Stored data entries
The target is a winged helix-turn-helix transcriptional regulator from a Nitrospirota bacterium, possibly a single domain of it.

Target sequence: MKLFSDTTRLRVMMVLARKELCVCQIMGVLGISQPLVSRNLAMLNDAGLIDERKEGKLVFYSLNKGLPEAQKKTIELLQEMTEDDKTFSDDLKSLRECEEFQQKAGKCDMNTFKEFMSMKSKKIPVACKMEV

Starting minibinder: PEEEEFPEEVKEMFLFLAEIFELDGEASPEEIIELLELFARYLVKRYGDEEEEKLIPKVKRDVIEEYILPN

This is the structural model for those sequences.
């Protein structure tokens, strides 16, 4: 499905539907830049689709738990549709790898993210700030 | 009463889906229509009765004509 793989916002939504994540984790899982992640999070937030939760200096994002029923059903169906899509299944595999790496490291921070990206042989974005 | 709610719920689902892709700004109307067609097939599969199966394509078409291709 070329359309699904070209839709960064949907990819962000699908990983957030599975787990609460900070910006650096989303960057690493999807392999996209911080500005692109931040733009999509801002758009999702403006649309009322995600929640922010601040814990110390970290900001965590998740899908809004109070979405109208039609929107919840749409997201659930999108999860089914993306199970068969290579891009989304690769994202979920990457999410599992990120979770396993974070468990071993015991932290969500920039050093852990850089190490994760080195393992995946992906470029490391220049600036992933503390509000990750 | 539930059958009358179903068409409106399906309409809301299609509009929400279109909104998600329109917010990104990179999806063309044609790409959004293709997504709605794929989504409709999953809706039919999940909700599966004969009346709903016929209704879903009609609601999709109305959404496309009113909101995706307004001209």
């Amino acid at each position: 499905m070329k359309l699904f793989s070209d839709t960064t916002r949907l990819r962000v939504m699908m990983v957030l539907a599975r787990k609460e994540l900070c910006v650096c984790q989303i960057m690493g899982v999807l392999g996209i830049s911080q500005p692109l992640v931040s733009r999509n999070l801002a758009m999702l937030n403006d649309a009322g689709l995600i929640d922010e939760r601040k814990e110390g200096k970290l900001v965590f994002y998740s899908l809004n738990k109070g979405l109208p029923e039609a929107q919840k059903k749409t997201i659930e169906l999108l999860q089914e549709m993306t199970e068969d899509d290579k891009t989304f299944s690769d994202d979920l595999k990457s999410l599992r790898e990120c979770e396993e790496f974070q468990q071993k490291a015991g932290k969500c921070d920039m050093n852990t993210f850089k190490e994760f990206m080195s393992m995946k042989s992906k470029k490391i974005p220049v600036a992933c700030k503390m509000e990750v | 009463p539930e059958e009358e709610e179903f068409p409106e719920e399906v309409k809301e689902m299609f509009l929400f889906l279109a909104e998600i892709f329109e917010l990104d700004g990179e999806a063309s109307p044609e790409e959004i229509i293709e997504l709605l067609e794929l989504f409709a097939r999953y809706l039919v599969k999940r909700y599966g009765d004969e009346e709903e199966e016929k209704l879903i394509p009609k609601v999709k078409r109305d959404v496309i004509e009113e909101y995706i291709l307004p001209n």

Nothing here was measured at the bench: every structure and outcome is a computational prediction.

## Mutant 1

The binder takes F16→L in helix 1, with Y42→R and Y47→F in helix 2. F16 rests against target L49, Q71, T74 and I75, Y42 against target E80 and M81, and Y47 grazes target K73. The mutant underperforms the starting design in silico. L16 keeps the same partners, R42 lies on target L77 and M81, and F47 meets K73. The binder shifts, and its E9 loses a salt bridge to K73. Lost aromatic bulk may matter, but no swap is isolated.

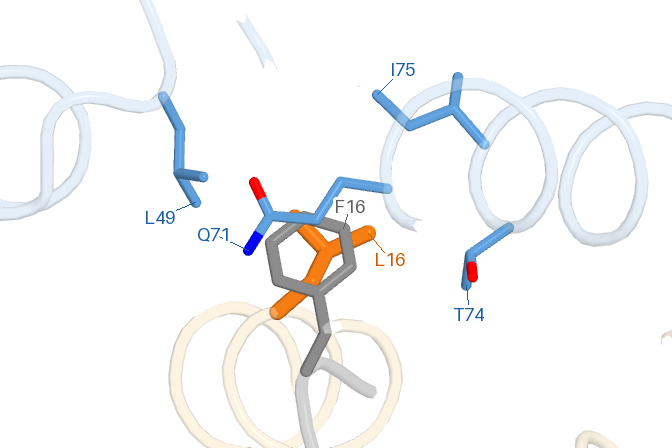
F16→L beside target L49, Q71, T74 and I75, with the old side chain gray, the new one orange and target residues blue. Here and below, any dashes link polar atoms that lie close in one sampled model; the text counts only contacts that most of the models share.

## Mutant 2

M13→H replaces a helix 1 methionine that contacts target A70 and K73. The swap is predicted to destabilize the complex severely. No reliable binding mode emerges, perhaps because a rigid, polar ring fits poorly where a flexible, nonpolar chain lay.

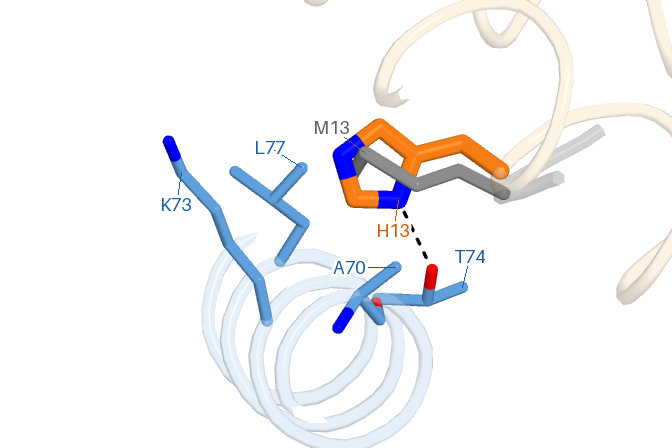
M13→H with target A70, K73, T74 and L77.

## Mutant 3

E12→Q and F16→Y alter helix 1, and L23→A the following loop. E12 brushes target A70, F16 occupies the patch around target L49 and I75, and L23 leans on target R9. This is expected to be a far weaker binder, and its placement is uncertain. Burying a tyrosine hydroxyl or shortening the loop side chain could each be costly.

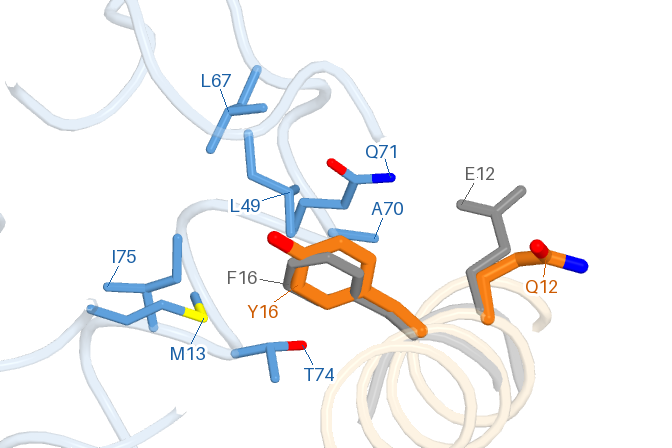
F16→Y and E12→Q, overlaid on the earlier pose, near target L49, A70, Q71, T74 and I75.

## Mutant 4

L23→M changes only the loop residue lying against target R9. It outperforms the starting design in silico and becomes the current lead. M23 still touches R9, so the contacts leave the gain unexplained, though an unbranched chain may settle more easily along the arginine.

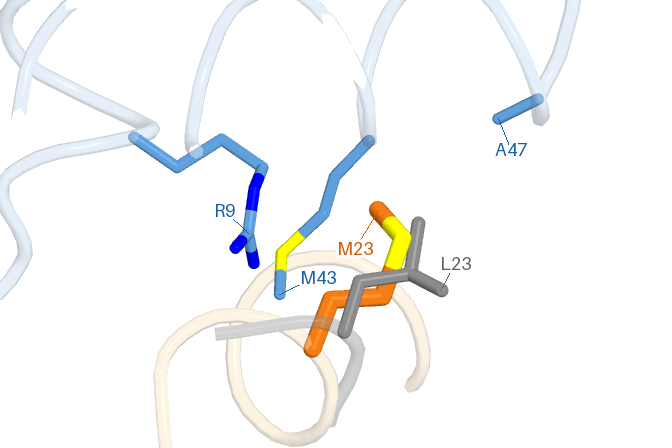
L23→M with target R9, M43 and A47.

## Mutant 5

PROMPT
Which lines above hold the string "model"? Copy every one of them.

RESPONSE AREA
This is the structural model for those sequences.
F16→L beside target L49, Q71, T74 and I75, with the old side chain gray, the new one orange and target residues blue. Here and below, any dashes link polar atoms that lie close in one sampled model; the text counts only contacts that most of the models share.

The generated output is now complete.